▸ What the task asks
Every line of the entries below from the one containing "Designer: Every structure" to the one containing "Designer: Yes, a", both ends included, must be written out exactly. No other line belongs in the answer.

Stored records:
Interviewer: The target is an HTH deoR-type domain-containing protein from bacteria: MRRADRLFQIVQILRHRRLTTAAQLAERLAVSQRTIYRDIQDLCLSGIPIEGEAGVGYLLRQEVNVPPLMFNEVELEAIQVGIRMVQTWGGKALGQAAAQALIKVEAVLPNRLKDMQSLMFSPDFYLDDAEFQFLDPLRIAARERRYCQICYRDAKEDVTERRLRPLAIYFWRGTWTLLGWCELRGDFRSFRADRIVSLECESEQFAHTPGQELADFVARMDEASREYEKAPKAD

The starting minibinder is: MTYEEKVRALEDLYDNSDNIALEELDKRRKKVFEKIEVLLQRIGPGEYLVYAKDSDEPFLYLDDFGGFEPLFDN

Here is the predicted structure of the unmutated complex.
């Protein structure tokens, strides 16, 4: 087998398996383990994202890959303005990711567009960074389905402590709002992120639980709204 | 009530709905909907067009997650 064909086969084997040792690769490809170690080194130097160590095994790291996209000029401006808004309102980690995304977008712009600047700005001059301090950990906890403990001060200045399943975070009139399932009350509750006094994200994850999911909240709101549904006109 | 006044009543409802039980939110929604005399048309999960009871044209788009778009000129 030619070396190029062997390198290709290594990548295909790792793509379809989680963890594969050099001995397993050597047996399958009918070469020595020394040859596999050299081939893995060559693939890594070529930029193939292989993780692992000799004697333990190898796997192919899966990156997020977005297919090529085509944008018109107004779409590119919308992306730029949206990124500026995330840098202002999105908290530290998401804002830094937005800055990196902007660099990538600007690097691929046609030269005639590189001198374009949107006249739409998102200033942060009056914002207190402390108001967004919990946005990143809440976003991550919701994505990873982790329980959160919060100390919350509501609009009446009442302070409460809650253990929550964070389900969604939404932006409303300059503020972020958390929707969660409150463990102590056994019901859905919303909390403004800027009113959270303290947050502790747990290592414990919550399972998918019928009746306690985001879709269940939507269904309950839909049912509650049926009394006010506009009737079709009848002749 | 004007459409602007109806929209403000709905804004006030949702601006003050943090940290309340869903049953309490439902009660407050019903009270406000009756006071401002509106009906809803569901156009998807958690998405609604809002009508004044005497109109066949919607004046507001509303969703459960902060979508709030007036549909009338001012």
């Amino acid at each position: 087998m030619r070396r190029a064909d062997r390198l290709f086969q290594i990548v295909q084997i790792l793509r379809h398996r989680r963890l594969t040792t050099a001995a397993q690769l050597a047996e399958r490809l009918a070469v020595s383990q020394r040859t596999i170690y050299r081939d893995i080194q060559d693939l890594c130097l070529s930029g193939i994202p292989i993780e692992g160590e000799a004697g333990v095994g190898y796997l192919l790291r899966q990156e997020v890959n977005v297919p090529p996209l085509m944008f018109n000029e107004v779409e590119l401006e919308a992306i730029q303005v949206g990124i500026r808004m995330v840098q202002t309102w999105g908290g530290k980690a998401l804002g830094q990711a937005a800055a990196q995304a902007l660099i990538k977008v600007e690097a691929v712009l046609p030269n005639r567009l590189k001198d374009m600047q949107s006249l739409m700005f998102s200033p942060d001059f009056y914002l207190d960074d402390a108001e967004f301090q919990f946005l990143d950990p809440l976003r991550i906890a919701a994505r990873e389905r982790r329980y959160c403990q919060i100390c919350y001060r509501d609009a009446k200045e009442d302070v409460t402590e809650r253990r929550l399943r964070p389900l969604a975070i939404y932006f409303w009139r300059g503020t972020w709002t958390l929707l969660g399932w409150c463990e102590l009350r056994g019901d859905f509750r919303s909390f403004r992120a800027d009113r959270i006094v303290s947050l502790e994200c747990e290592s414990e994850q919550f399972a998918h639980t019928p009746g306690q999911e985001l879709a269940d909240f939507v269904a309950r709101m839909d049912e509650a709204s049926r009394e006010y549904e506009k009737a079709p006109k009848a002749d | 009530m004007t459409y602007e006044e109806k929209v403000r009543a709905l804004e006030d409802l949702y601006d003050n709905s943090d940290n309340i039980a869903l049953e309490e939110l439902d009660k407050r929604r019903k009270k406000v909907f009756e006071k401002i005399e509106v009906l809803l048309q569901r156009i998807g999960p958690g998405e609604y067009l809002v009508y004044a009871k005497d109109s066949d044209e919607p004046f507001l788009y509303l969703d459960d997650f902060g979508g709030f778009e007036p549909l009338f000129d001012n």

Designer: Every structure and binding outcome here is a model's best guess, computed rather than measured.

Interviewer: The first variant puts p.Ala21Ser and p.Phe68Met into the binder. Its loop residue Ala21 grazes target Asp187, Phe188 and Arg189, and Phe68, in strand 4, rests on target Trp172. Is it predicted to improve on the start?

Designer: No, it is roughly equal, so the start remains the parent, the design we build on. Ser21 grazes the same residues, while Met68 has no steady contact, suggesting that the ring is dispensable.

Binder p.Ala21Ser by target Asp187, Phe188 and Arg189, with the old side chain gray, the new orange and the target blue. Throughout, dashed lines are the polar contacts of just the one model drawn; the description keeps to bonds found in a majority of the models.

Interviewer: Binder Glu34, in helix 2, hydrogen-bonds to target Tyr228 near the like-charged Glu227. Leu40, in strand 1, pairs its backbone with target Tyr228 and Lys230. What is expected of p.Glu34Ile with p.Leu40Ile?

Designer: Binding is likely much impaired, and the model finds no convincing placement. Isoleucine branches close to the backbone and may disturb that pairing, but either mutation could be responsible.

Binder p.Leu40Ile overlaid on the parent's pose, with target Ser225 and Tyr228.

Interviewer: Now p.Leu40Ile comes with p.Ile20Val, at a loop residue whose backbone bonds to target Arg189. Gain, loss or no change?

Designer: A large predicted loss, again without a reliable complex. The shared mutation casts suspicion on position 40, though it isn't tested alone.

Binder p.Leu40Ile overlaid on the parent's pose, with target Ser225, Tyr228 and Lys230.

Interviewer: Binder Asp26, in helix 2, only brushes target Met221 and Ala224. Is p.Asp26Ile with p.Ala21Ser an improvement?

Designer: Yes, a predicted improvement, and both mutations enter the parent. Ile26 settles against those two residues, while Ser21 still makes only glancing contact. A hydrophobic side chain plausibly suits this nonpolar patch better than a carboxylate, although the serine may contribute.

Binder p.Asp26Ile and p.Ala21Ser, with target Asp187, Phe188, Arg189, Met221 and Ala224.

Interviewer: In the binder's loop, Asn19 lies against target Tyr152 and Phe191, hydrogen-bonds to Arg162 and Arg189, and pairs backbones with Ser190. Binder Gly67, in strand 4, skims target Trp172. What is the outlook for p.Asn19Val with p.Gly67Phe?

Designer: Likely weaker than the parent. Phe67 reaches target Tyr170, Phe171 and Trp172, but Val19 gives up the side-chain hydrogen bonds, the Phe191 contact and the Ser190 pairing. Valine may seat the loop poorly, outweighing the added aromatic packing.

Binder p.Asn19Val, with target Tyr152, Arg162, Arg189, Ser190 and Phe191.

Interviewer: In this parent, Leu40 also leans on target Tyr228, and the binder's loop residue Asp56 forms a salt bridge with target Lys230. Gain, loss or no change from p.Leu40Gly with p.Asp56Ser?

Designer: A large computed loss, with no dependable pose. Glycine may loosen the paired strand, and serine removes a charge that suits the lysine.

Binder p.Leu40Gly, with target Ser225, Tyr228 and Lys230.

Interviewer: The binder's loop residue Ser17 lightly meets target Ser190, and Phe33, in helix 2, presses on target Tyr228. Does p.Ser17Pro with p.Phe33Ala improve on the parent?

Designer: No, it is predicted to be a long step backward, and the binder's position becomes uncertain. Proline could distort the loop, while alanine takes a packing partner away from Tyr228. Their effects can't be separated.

---

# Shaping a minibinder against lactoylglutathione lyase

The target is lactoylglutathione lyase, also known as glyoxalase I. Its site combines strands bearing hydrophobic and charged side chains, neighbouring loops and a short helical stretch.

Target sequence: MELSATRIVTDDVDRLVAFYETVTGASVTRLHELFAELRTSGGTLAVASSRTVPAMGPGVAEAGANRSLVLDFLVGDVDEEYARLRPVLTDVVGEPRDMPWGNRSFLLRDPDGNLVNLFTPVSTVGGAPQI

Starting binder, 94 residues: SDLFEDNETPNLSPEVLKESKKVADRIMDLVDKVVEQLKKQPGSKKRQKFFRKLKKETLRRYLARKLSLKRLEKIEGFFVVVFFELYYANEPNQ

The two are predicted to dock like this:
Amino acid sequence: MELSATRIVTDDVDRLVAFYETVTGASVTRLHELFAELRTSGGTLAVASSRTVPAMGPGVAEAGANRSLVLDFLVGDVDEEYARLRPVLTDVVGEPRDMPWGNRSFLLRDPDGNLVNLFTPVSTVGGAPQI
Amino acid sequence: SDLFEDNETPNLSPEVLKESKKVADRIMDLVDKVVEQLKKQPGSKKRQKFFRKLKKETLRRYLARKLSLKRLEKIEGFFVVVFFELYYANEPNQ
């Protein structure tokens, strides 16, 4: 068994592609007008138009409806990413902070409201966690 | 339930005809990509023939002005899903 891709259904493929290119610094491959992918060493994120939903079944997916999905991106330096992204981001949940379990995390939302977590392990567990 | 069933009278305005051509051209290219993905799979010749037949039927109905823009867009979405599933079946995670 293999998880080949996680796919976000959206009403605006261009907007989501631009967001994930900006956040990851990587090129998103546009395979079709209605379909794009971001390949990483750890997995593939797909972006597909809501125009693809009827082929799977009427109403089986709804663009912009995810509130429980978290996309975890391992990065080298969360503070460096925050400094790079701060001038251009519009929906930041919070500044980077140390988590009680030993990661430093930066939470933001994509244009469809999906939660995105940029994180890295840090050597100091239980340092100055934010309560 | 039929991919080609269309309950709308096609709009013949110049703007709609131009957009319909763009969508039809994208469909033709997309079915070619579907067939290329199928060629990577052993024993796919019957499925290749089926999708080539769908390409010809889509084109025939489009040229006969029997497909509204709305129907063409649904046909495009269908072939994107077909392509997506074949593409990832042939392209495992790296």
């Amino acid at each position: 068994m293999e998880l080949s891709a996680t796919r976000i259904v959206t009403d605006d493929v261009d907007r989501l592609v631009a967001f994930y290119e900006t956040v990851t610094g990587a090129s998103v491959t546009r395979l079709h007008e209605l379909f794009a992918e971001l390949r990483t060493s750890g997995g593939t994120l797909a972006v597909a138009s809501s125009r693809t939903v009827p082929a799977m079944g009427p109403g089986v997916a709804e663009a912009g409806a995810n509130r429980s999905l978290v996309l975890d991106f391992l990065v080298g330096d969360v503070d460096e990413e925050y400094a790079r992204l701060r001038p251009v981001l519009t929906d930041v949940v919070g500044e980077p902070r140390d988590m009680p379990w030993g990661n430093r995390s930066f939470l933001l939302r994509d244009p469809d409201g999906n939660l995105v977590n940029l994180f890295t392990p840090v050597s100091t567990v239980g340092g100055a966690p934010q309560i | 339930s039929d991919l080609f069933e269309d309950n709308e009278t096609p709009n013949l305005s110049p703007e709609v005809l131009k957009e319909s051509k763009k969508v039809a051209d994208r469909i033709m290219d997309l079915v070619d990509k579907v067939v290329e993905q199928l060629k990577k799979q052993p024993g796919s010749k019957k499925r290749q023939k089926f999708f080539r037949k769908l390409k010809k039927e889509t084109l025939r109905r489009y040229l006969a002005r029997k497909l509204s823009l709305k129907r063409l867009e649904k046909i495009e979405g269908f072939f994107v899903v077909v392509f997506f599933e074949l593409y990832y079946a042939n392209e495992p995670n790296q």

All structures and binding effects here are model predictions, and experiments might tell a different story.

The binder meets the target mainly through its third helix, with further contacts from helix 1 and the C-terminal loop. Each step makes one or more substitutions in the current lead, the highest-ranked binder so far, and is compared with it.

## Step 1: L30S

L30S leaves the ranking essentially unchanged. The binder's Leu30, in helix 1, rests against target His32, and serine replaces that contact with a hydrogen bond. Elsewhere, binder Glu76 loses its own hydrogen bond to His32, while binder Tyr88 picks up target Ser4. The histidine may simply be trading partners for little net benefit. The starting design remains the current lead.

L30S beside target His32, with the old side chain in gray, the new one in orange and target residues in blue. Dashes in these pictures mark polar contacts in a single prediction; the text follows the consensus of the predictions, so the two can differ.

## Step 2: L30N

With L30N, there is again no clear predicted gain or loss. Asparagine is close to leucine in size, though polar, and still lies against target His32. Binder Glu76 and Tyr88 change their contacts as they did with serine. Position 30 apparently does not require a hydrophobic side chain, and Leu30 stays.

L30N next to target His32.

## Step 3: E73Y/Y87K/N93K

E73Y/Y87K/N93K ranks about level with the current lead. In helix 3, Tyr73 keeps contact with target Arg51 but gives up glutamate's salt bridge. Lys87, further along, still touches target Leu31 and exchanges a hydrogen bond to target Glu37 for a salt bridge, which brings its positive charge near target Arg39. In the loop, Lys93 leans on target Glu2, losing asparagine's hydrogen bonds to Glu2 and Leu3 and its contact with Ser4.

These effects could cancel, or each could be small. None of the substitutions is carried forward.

--

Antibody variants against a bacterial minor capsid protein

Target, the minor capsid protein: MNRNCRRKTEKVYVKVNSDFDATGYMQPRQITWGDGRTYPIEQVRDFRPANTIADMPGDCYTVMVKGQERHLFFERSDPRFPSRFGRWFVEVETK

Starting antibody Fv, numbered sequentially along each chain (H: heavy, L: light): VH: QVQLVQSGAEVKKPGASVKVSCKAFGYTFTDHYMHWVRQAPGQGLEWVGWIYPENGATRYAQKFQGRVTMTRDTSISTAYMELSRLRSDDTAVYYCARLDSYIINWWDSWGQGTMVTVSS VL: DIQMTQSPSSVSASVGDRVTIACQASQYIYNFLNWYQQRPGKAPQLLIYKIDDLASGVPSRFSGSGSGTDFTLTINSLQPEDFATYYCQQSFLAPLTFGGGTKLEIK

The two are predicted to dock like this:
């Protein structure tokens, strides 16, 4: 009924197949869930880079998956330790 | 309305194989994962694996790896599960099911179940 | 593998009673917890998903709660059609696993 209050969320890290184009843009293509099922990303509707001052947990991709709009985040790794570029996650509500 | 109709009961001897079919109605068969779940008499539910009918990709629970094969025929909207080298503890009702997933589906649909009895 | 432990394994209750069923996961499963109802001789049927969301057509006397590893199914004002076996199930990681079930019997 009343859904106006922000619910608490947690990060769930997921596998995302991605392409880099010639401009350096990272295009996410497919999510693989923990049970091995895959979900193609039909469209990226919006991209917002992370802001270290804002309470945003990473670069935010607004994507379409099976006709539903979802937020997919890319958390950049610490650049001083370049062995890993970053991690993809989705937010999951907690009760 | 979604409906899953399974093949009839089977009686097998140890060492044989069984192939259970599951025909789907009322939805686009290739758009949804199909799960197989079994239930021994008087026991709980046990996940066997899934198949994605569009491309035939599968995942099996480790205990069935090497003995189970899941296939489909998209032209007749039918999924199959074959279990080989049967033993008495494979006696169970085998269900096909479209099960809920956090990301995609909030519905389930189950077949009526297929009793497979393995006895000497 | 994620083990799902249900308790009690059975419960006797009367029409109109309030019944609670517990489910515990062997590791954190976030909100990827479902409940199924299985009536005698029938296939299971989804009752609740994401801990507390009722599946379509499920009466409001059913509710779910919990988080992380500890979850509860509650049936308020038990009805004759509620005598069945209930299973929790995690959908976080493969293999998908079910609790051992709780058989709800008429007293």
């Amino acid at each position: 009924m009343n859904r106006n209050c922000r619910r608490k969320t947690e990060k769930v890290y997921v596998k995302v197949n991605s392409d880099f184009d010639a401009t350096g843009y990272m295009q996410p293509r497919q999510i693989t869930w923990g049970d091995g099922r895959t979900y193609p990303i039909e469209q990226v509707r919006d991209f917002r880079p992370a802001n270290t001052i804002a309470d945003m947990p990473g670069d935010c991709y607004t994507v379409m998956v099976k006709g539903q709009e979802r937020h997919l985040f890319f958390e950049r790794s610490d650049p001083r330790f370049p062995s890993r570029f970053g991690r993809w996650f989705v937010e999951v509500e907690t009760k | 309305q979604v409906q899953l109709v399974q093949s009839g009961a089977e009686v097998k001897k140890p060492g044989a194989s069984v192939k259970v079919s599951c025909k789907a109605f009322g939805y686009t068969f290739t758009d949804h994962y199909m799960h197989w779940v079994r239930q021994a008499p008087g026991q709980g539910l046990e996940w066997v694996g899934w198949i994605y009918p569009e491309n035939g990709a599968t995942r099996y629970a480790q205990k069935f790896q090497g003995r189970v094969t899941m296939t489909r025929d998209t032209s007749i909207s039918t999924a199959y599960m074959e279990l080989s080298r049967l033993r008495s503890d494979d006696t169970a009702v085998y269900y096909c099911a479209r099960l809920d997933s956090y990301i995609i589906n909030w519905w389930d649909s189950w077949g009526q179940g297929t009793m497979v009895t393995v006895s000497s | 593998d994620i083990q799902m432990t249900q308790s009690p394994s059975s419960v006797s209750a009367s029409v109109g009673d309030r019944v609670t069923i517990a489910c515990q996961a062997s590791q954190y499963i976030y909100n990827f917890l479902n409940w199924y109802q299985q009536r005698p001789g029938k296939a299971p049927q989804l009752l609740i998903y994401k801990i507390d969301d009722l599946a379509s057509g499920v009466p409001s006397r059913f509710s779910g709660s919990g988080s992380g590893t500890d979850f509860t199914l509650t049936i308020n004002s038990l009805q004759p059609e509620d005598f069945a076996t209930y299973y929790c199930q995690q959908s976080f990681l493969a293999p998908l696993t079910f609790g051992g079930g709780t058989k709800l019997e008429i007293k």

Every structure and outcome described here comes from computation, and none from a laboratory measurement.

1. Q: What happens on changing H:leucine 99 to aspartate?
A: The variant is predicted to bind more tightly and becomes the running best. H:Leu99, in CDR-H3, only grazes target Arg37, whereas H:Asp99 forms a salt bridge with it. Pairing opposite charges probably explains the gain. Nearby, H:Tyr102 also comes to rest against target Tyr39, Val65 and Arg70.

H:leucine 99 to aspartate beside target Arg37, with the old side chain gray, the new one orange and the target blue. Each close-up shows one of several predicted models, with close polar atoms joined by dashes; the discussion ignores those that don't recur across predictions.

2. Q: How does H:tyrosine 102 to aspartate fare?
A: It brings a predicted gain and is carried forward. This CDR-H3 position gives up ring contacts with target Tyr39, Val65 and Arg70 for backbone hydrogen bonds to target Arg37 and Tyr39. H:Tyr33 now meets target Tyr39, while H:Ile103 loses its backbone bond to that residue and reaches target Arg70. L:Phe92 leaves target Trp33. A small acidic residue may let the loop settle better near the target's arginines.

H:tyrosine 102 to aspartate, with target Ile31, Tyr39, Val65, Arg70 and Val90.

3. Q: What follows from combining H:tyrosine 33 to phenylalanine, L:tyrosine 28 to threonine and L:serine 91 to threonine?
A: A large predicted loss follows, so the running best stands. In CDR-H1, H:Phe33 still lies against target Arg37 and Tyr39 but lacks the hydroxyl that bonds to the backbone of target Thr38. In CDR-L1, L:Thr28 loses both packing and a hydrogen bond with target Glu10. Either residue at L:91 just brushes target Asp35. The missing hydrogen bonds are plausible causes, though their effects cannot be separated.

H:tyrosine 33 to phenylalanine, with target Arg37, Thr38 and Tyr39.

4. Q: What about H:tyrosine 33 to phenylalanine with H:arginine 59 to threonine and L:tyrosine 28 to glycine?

▸ Result
Designer: Every structure and binding outcome here is a model's best guess, computed rather than measured.

Interviewer: The first variant puts p.Ala21Ser and p.Phe68Met into the binder. Its loop residue Ala21 grazes target Asp187, Phe188 and Arg189, and Phe68, in strand 4, rests on target Trp172. Is it predicted to improve on the start?

Designer: No, it is roughly equal, so the start remains the parent, the design we build on. Ser21 grazes the same residues, while Met68 has no steady contact, suggesting that the ring is dispensable.

Binder p.Ala21Ser by target Asp187, Phe188 and Arg189, with the old side chain gray, the new orange and the target blue. Throughout, dashed lines are the polar contacts of just the one model drawn; the description keeps to bonds found in a majority of the models.

Interviewer: Binder Glu34, in helix 2, hydrogen-bonds to target Tyr228 near the like-charged Glu227. Leu40, in strand 1, pairs its backbone with target Tyr228 and Lys230. What is expected of p.Glu34Ile with p.Leu40Ile?

Designer: Binding is likely much impaired, and the model finds no convincing placement. Isoleucine branches close to the backbone and may disturb that pairing, but either mutation could be responsible.

Binder p.Leu40Ile overlaid on the parent's pose, with target Ser225 and Tyr228.

Interviewer: Now p.Leu40Ile comes with p.Ile20Val, at a loop residue whose backbone bonds to target Arg189. Gain, loss or no change?

Designer: A large predicted loss, again without a reliable complex. The shared mutation casts suspicion on position 40, though it isn't tested alone.

Binder p.Leu40Ile overlaid on the parent's pose, with target Ser225, Tyr228 and Lys230.

Interviewer: Binder Asp26, in helix 2, only brushes target Met221 and Ala224. Is p.Asp26Ile with p.Ala21Ser an improvement?

Designer: Yes, a predicted improvement, and both mutations enter the parent. Ile26 settles against those two residues, while Ser21 still makes only glancing contact. A hydrophobic side chain plausibly suits this nonpolar patch better than a carboxylate, although the serine may contribute.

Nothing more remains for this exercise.